The location of Eden is described in Genesis 2:10–14:

And a river went out of Eden to water the garden; and from thence it was parted, and became four heads. The name of the first is Pishon; that is it which compasseth the whole land of Havilah, where there is gold; and the gold of that land is good; there is bdellium and the onyx stone. And the name of the second river is Gihon; the same is it that compasseth the whole land of Cush. And the name of the third river is Tigris; that is it which goeth toward the east of Asshur. And the fourth river is the Euphrates.

Suggestions for the location of Eden include the head of the Persian Gulf, as argued by Juris Zarins, in southern Mesopotamia where the Tigris and Euphrates rivers run into the sea; and in the Armenian Highlands or Armenian National Plateau. British archaeologist David Rohl locates it in Iran, and in the vicinity of Tabriz, but this suggestion has not been adopted by mainstream academia.

Others theorize that Eden was merely a region of "considerable size" in Mesopotamia, where its native inhabitants still exist in cities such as Telassar, based on verses such as Isaiah 37:12, or that it encompassed the entire Fertile Crescent.

According to Terje Stordalen, the Book of Ezekiel places Eden in Lebanon. "[I]t appears that the Lebanon is an alternative placement in Phoenician myth (as in Ez 28,13, III.48) of the Garden of Eden", and there are connections between paradise, the Garden of Eden and the forests of Lebanon (possibly used symbolically) within prophetic writings. Edward Lipinski and Peter Kyle McCarter have suggested that the garden of the gods, the oldest Sumerian analog of the Garden of Eden, relates to a mountain sanctuary in the Lebanon and Anti-Lebanon ranges.

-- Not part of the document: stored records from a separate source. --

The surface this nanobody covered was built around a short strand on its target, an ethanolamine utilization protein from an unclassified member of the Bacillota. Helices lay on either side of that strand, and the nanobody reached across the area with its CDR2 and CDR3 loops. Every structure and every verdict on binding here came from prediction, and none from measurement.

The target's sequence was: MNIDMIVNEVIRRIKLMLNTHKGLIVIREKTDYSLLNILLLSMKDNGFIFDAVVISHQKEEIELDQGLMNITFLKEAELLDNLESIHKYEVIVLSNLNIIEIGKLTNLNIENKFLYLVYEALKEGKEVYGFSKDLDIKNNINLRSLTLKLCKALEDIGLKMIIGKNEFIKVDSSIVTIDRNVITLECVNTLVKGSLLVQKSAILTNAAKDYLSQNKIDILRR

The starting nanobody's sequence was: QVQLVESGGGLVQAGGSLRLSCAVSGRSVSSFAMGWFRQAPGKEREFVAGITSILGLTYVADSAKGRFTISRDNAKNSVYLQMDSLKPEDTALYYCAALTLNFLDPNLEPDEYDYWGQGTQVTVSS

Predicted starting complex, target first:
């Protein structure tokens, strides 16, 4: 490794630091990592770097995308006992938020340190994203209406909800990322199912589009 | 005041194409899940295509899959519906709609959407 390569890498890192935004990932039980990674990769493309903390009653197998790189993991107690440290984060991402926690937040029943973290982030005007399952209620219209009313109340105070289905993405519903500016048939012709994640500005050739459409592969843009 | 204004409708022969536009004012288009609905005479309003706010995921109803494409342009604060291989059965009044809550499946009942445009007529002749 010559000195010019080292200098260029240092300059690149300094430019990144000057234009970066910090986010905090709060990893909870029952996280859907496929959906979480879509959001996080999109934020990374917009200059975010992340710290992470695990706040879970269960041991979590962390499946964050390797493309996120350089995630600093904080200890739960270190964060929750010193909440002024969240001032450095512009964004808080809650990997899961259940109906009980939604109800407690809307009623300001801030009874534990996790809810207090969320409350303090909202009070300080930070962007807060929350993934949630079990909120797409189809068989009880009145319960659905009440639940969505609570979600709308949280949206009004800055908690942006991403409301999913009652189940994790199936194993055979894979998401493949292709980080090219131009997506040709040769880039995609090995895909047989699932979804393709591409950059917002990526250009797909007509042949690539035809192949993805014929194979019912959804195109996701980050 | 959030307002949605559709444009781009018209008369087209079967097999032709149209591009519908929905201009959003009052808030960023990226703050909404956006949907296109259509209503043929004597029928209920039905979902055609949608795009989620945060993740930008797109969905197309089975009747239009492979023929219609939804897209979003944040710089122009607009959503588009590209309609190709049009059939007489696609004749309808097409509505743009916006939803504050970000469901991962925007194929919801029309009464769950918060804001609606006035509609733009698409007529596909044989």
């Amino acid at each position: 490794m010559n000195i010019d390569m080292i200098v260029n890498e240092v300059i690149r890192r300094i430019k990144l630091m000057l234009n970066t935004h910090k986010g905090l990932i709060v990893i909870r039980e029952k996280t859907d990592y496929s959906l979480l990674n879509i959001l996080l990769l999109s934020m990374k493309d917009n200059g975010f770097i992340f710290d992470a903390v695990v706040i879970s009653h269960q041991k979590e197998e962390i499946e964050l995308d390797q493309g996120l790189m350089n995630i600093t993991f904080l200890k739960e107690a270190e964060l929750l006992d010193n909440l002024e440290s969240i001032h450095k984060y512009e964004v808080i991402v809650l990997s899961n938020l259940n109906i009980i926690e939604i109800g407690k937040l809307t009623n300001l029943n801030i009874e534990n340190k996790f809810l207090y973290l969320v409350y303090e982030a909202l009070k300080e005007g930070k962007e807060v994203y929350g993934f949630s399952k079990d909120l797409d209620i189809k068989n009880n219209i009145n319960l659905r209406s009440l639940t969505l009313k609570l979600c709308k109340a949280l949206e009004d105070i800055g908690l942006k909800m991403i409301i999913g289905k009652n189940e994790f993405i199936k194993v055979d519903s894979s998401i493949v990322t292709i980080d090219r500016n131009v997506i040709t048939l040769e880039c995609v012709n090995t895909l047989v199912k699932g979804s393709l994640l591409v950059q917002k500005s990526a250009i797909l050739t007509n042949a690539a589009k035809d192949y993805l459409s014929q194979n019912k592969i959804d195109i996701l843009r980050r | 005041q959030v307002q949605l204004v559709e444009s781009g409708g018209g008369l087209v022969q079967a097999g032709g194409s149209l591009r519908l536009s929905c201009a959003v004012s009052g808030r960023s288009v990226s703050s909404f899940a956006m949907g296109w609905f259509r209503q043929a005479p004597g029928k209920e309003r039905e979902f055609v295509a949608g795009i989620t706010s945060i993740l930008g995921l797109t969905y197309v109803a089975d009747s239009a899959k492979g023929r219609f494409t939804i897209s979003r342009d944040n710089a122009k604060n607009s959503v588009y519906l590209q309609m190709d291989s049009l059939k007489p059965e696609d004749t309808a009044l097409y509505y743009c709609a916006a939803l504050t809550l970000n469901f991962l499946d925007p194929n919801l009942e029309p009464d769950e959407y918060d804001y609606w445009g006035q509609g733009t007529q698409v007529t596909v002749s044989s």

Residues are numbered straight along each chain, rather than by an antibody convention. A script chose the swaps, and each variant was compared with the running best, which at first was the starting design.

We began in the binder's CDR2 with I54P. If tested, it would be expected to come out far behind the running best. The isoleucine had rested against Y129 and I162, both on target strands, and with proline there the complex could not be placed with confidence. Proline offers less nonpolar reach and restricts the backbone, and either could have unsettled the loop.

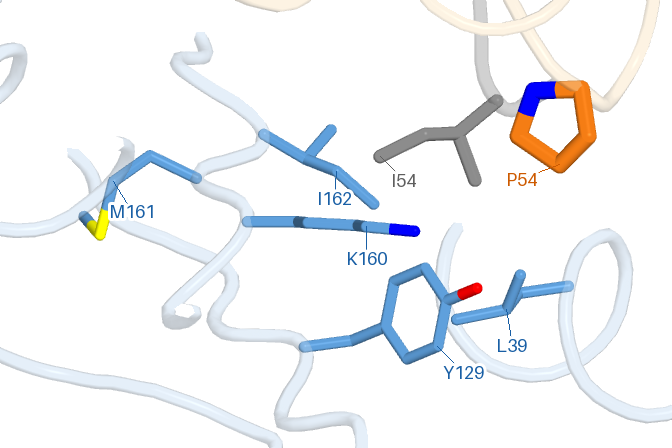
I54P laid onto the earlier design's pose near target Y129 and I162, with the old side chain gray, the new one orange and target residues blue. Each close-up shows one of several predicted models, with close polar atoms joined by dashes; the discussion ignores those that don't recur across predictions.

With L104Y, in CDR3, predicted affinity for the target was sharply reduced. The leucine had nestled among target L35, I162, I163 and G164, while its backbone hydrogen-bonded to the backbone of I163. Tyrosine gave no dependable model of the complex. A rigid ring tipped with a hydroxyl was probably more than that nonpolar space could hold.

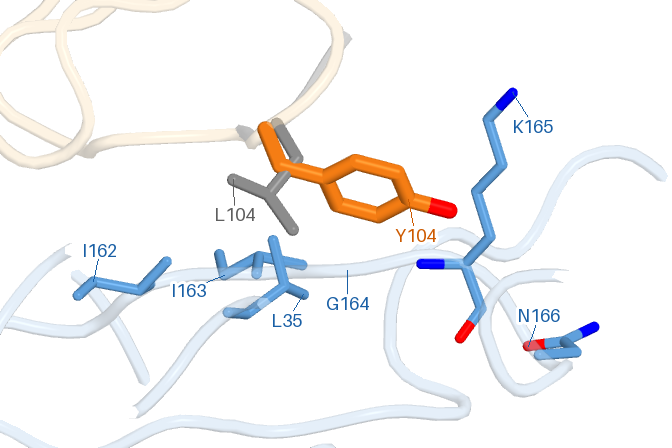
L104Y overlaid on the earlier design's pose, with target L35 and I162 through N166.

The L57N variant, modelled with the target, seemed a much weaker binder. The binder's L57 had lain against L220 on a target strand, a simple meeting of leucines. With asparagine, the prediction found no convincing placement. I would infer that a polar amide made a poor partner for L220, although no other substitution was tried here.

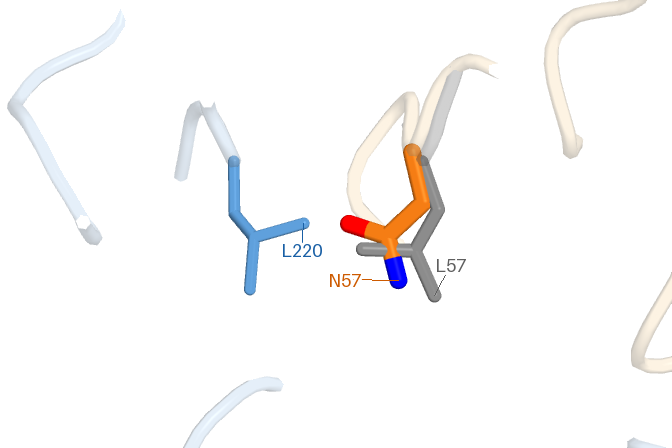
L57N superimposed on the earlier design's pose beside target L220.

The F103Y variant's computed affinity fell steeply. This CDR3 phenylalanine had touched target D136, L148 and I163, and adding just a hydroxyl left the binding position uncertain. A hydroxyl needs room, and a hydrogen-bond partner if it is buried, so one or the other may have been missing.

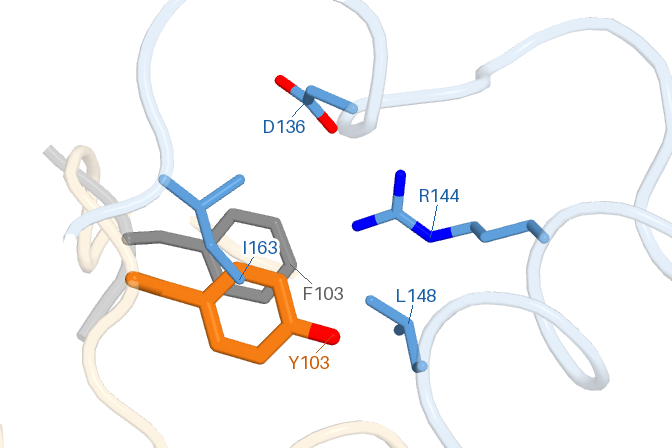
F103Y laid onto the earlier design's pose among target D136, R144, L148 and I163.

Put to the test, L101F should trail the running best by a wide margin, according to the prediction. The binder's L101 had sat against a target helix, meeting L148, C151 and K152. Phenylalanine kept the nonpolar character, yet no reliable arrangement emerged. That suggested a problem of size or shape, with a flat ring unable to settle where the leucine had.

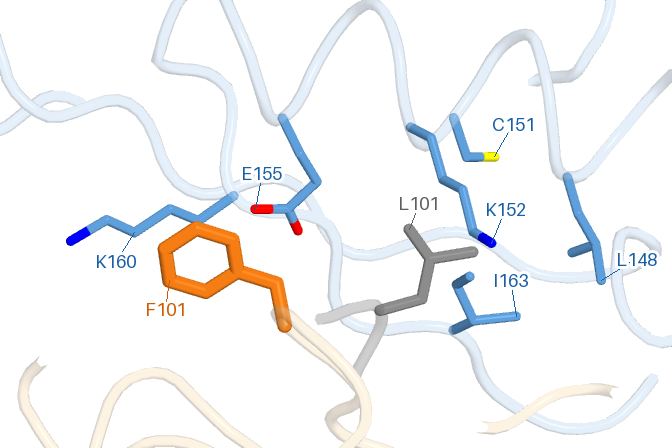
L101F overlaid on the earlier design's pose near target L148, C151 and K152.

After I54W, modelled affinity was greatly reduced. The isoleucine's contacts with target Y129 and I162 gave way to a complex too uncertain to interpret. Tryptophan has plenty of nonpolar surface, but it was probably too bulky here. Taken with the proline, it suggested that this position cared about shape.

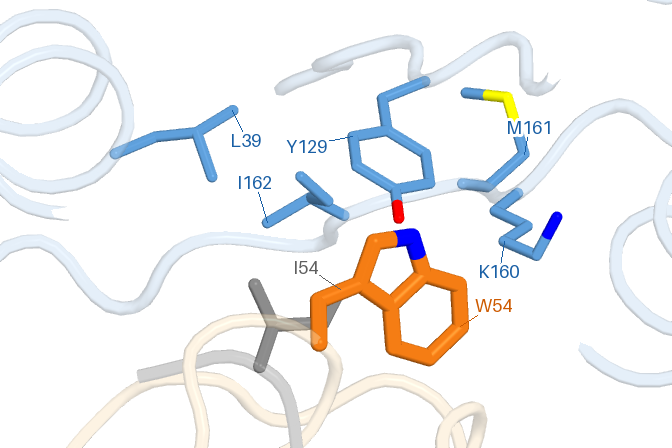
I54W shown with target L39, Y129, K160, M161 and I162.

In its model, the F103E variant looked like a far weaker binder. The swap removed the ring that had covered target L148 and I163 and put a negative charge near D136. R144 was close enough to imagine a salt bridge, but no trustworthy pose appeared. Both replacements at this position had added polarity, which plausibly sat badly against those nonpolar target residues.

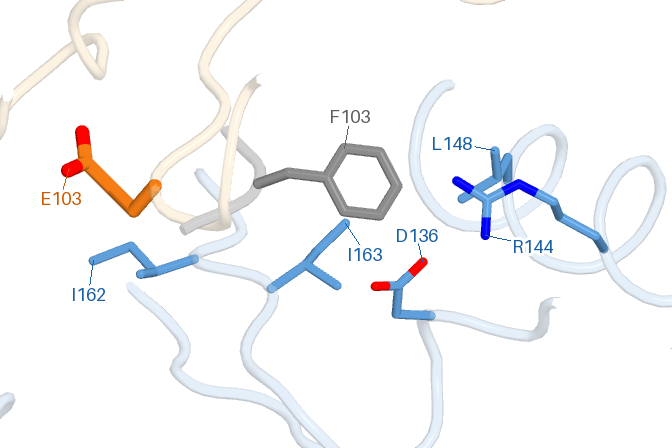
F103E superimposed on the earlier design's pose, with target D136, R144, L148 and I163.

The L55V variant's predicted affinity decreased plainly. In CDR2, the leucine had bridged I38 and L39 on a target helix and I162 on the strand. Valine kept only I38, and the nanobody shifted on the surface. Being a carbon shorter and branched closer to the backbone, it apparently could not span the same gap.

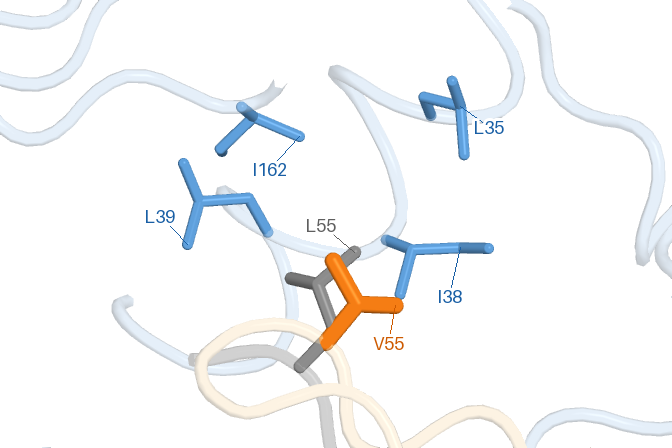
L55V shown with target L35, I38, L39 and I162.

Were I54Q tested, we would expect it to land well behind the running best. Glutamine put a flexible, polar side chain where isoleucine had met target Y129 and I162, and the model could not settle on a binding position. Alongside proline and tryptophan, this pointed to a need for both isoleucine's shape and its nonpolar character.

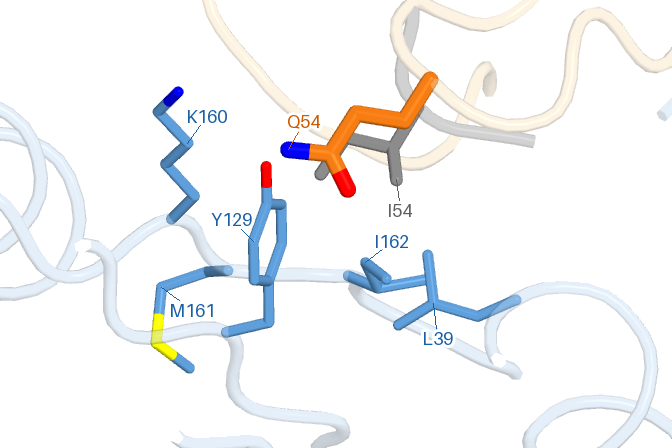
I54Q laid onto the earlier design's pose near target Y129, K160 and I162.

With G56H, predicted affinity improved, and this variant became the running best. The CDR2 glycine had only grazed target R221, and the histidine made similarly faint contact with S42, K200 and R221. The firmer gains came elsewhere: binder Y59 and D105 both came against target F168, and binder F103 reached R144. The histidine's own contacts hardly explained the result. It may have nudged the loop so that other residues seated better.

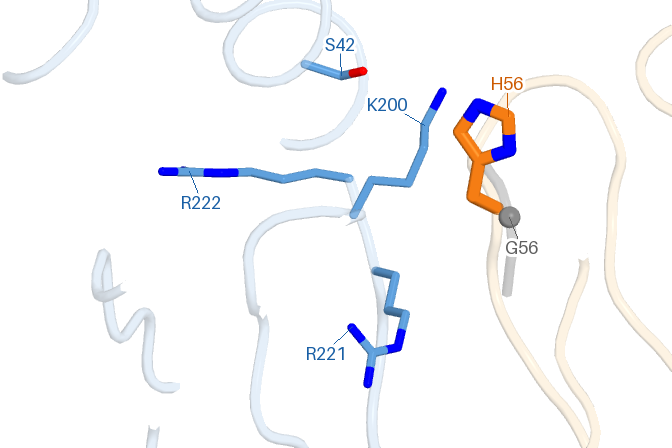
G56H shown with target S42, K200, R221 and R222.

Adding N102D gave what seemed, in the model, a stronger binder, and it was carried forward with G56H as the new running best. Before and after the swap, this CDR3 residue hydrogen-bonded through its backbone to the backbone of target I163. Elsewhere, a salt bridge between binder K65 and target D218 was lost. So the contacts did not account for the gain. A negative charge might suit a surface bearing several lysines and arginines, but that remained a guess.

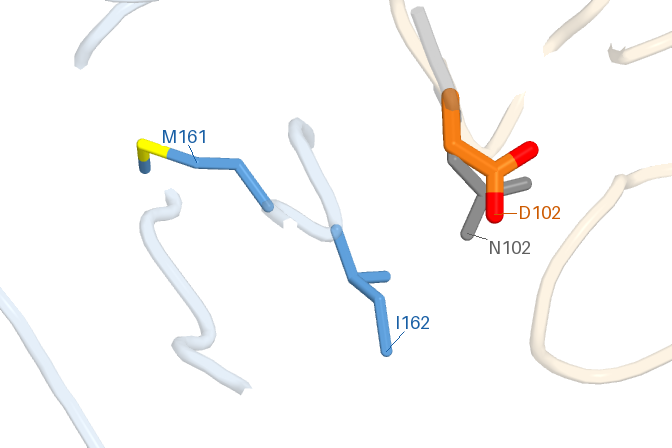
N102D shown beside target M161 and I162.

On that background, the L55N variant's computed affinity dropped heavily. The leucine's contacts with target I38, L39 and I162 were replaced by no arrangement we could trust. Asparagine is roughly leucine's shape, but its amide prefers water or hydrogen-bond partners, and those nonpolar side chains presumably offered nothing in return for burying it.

Some religious groups have believed the location of the garden to be local to them, outside of the Middle East. Some early leaders of Mormonism held that it was located in Jackson County, Missouri. The 20th-century Panacea Society believed it was located at the site of their home town of Bedford, England, while preacher Elvy E. Callaway believed it was on the Apalachicola River in Florida, near the town of Bristol. Some suggested that the location is in Jerusalem.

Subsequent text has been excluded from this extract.